◆ Your assignment:
Repeat the data in full and exactly. Leave the pictures out.

◆ Source data:
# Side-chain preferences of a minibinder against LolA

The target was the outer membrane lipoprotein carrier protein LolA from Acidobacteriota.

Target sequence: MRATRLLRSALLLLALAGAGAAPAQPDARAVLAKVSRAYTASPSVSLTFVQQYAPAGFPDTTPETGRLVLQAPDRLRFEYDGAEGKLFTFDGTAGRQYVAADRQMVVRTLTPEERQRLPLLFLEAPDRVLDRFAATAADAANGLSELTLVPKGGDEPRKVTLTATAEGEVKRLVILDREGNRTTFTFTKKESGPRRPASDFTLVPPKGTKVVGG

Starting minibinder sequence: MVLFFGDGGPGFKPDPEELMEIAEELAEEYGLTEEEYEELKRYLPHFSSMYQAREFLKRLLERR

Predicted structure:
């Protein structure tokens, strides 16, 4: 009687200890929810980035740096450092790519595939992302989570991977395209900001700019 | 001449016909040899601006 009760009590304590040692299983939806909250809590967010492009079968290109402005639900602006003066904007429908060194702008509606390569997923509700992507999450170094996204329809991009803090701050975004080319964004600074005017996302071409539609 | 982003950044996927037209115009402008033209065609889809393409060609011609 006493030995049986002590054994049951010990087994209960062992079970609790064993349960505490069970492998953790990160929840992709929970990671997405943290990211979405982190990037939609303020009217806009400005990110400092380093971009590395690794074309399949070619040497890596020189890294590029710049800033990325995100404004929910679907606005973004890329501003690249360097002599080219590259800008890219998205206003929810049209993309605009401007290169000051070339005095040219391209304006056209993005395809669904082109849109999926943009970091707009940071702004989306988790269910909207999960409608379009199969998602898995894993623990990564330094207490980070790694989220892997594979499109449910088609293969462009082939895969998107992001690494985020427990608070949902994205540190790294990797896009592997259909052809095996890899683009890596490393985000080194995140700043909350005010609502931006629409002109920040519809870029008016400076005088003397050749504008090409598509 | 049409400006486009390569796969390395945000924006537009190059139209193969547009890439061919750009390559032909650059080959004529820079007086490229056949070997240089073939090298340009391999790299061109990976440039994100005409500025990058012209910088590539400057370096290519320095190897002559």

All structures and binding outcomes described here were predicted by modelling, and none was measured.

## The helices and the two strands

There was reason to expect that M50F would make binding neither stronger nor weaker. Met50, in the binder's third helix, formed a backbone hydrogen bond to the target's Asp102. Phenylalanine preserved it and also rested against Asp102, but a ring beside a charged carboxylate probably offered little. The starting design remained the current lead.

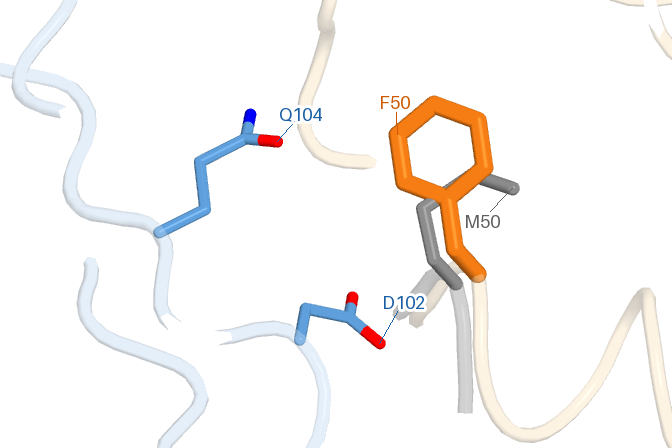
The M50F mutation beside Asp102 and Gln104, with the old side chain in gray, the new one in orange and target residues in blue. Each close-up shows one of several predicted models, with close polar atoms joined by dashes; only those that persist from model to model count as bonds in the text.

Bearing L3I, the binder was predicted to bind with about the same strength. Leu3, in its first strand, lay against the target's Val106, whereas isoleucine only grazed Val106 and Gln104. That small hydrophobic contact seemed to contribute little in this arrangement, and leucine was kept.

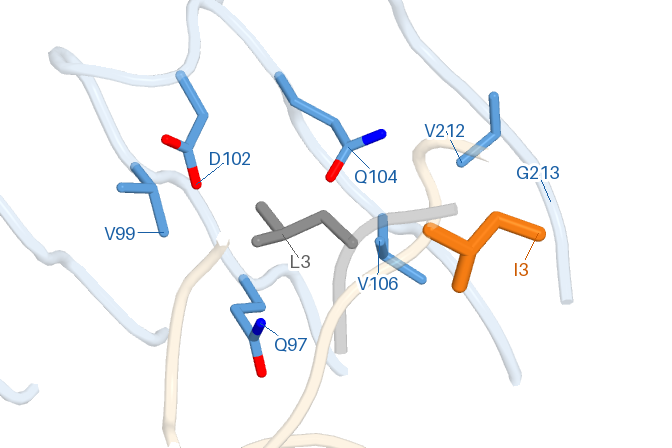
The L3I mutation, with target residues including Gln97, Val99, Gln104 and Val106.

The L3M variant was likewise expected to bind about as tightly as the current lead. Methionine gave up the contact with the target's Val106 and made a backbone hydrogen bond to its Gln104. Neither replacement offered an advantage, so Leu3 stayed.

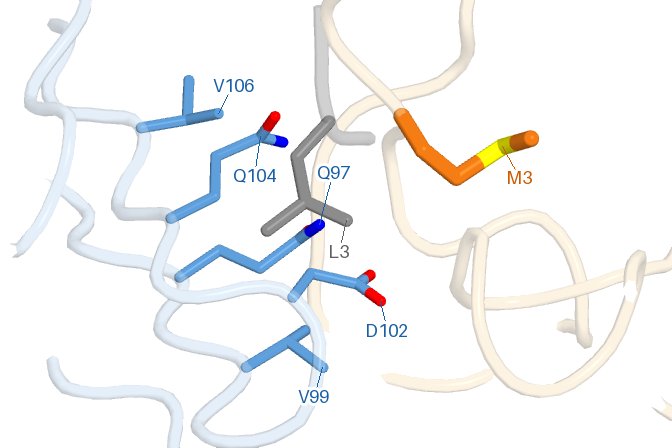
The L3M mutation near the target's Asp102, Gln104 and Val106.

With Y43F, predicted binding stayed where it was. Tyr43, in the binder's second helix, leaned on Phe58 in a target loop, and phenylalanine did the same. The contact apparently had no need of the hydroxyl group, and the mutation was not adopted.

◆ Solution for this problem:
# Side-chain preferences of a minibinder against LolA

The target was the outer membrane lipoprotein carrier protein LolA from Acidobacteriota.

Target sequence: MRATRLLRSALLLLALAGAGAAPAQPDARAVLAKVSRAYTASPSVSLTFVQQYAPAGFPDTTPETGRLVLQAPDRLRFEYDGAEGKLFTFDGTAGRQYVAADRQMVVRTLTPEERQRLPLLFLEAPDRVLDRFAATAADAANGLSELTLVPKGGDEPRKVTLTATAEGEVKRLVILDREGNRTTFTFTKKESGPRRPASDFTLVPPKGTKVVGG

Starting minibinder sequence: MVLFFGDGGPGFKPDPEELMEIAEELAEEYGLTEEEYEELKRYLPHFSSMYQAREFLKRLLERR

Predicted structure:
């Protein structure tokens, strides 16, 4: 009687200890929810980035740096450092790519595939992302989570991977395209900001700019 | 001449016909040899601006 009760009590304590040692299983939806909250809590967010492009079968290109402005639900602006003066904007429908060194702008509606390569997923509700992507999450170094996204329809991009803090701050975004080319964004600074005017996302071409539609 | 982003950044996927037209115009402008033209065609889809393409060609011609 006493030995049986002590054994049951010990087994209960062992079970609790064993349960505490069970492998953790990160929840992709929970990671997405943290990211979405982190990037939609303020009217806009400005990110400092380093971009590395690794074309399949070619040497890596020189890294590029710049800033990325995100404004929910679907606005973004890329501003690249360097002599080219590259800008890219998205206003929810049209993309605009401007290169000051070339005095040219391209304006056209993005395809669904082109849109999926943009970091707009940071702004989306988790269910909207999960409608379009199969998602898995894993623990990564330094207490980070790694989220892997594979499109449910088609293969462009082939895969998107992001690494985020427990608070949902994205540190790294990797896009592997259909052809095996890899683009890596490393985000080194995140700043909350005010609502931006629409002109920040519809870029008016400076005088003397050749504008090409598509 | 049409400006486009390569796969390395945000924006537009190059139209193969547009890439061919750009390559032909650059080959004529820079007086490229056949070997240089073939090298340009391999790299061109990976440039994100005409500025990058012209910088590539400057370096290519320095190897002559």

All structures and binding outcomes described here were predicted by modelling, and none was measured.

## The helices and the two strands

There was reason to expect that M50F would make binding neither stronger nor weaker. Met50, in the binder's third helix, formed a backbone hydrogen bond to the target's Asp102. Phenylalanine preserved it and also rested against Asp102, but a ring beside a charged carboxylate probably offered little. The starting design remained the current lead.

The M50F mutation beside Asp102 and Gln104, with the old side chain in gray, the new one in orange and target residues in blue. Each close-up shows one of several predicted models, with close polar atoms joined by dashes; only those that persist from model to model count as bonds in the text.

Bearing L3I, the binder was predicted to bind with about the same strength. Leu3, in its first strand, lay against the target's Val106, whereas isoleucine only grazed Val106 and Gln104. That small hydrophobic contact seemed to contribute little in this arrangement, and leucine was kept.

The L3I mutation, with target residues including Gln97, Val99, Gln104 and Val106.

The L3M variant was likewise expected to bind about as tightly as the current lead. Methionine gave up the contact with the target's Val106 and made a backbone hydrogen bond to its Gln104. Neither replacement offered an advantage, so Leu3 stayed.

The L3M mutation near the target's Asp102, Gln104 and Val106.

With Y43F, predicted binding stayed where it was. Tyr43, in the binder's second helix, leaned on Phe58 in a target loop, and phenylalanine did the same. The contact apparently had no need of the hydroxyl group, and the mutation was not adopted.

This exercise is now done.